The creature turned toward him.
He rolled to his feet, empty-handed, devoid of the elixirs and food he had left in the outer chamber. He faced it with nothing but himself, and he held the creature's blank gaze without stepping back.
Something pulled at the edge of his attention like a call. He extended one hand without thinking. Shadowfang crossed the chamber and hit his palm at speed, and he swung it in the same motion with barely a thought given to how the axe had come to him.
The weapons met again, except now Shadowfang was bursting with everything it had absorbed, overflowing with raw Ethra and aura at its edges. The blade parted the hammer's rock casing like it wasn't there.
The strike continued, shearing a complete arm from the creature. It stumbled backward, reeling, and Tunde's resonance-loaded punch found its knee joint and shattered it. The creature went down to one knee.

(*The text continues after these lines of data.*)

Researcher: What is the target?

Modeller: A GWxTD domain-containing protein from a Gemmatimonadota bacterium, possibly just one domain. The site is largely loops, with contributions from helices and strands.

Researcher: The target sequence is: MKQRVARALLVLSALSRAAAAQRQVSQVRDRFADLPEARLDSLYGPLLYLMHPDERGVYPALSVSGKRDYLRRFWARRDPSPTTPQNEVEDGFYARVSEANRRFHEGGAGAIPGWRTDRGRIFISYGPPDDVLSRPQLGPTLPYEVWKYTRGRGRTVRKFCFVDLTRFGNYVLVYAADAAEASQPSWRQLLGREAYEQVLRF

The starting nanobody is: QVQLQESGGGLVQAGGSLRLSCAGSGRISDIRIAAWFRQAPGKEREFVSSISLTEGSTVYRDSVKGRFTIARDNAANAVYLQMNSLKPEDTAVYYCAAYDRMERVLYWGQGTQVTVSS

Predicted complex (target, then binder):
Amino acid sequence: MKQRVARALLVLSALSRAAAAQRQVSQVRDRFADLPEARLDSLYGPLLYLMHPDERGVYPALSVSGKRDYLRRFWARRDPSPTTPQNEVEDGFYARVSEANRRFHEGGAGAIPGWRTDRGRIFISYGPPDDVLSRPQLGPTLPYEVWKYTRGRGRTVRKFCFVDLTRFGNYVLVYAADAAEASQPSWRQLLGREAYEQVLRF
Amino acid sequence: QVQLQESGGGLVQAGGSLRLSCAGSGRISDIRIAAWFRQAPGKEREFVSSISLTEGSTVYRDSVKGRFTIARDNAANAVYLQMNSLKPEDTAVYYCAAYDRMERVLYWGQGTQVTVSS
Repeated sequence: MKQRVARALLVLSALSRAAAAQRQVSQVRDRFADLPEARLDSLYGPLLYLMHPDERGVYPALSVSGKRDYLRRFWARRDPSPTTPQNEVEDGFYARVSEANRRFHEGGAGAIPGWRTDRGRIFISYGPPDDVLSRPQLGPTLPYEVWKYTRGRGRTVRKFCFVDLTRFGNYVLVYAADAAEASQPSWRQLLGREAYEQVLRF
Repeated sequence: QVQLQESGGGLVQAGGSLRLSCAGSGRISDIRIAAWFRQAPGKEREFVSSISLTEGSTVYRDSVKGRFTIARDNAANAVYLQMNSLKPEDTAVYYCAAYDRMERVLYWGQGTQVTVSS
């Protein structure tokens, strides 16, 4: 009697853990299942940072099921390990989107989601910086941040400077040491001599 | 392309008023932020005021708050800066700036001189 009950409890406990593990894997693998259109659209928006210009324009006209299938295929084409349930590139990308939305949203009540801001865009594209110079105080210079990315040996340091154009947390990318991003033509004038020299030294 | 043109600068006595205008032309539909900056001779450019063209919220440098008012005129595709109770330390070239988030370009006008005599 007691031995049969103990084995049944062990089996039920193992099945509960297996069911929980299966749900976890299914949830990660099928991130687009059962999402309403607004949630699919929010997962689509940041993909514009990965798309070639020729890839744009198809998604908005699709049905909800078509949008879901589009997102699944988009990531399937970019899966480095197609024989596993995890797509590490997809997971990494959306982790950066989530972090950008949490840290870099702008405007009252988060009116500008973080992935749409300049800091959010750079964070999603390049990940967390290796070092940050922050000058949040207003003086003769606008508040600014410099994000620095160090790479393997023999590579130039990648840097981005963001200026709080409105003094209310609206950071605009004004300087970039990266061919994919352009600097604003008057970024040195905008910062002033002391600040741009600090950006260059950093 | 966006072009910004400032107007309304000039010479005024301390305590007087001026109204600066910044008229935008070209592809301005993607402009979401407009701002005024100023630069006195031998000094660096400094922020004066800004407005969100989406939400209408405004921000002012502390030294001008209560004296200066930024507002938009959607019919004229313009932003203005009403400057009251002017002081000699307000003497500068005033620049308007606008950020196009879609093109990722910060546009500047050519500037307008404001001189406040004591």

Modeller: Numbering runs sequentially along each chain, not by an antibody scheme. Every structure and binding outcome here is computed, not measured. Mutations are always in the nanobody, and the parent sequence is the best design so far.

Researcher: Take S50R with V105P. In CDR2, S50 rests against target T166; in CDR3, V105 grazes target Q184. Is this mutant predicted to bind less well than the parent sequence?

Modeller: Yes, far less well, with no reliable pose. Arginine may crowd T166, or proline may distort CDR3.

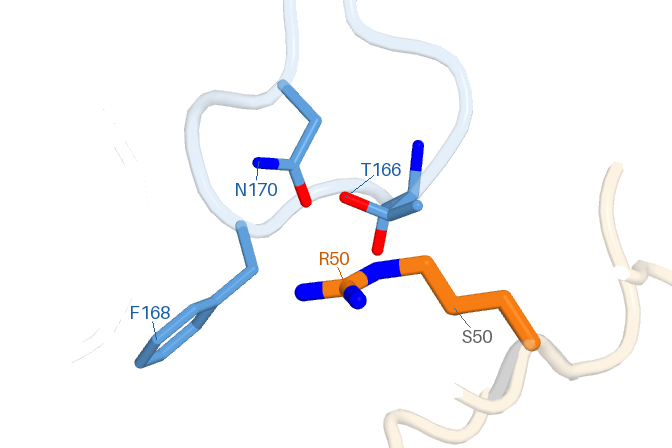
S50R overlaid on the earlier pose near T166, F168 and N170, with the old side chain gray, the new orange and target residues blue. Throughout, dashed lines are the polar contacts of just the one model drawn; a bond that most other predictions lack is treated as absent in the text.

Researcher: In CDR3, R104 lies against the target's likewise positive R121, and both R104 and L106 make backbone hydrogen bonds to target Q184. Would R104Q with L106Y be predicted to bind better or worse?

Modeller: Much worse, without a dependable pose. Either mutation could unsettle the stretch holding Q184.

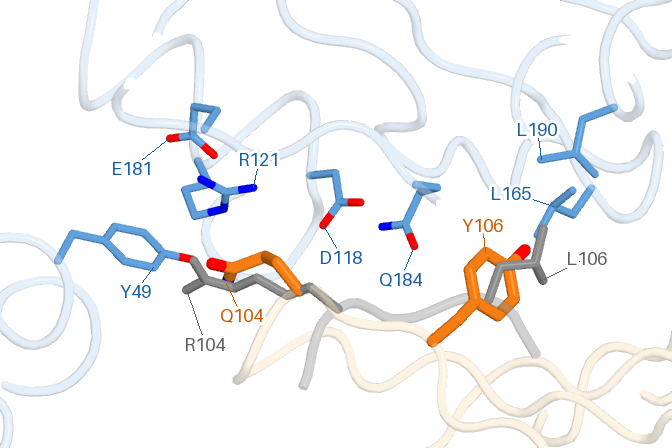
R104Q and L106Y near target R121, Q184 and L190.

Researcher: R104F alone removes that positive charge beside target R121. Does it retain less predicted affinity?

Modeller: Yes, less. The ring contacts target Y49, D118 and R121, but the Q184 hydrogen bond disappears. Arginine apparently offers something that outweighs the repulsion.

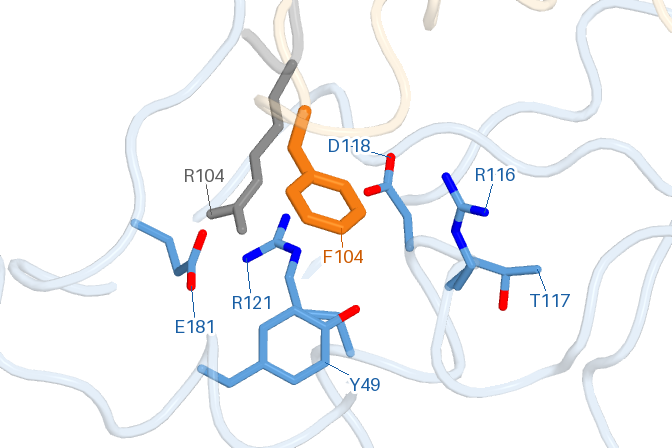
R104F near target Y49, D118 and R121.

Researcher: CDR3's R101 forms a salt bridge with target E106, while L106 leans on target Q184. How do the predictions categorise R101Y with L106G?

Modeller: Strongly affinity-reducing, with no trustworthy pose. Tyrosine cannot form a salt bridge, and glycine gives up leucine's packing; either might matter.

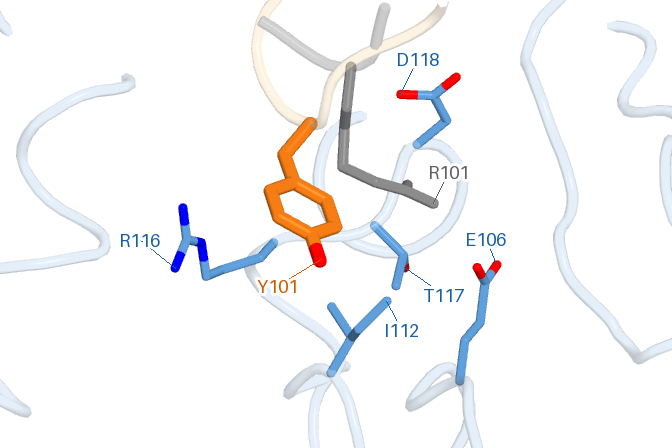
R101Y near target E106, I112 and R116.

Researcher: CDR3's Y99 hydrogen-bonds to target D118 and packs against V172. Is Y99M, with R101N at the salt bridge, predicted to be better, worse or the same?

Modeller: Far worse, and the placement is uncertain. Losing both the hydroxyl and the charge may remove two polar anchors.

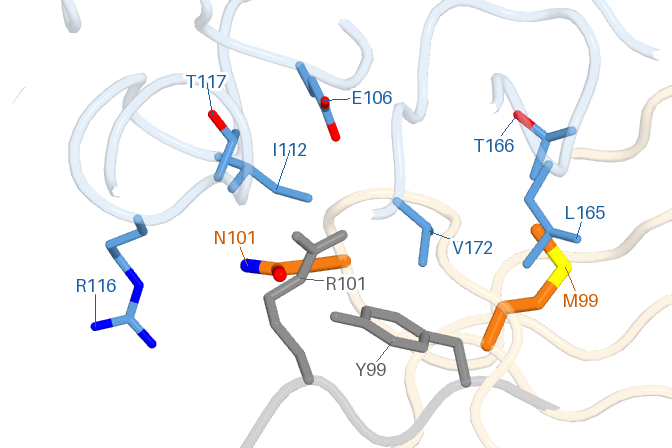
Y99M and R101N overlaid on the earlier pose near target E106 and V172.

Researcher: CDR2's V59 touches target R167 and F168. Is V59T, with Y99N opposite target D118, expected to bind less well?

Shadowfang left his hand, spun through the air, and sliced cleanly through the creature's neck. The head toppled.
Tunde caught himself against the ground, breathing hard, feeling the Ethra drain pulling at him. Not as severe as the mining tunnels, but closer to that edge than he'd have preferred.
Then he watched the creature's limbs begin to grow back.
He went very still.
It reattached its head calmly, retrieved the severed arm from the ground, and reabsorbed it. Then it walked back to the far wall and settled into the stone as if it had never moved.
Tunde let out a slow breath. He could still fight. His body had more to give, he could feel the distance between where he was and his true limit. But the creature had apparently decided that wasn't the point.
The distant door swung open.
He sat down on the ground with Shadowfang across his knees, letting his cycling settle back into its steady rhythm. The fight had been short and heavy in equal measure. The creature was strong. So was he, and the evidence was in the open doorway ahead of him.
He clenched his fist once, rose to his feet, and walked toward the second trial.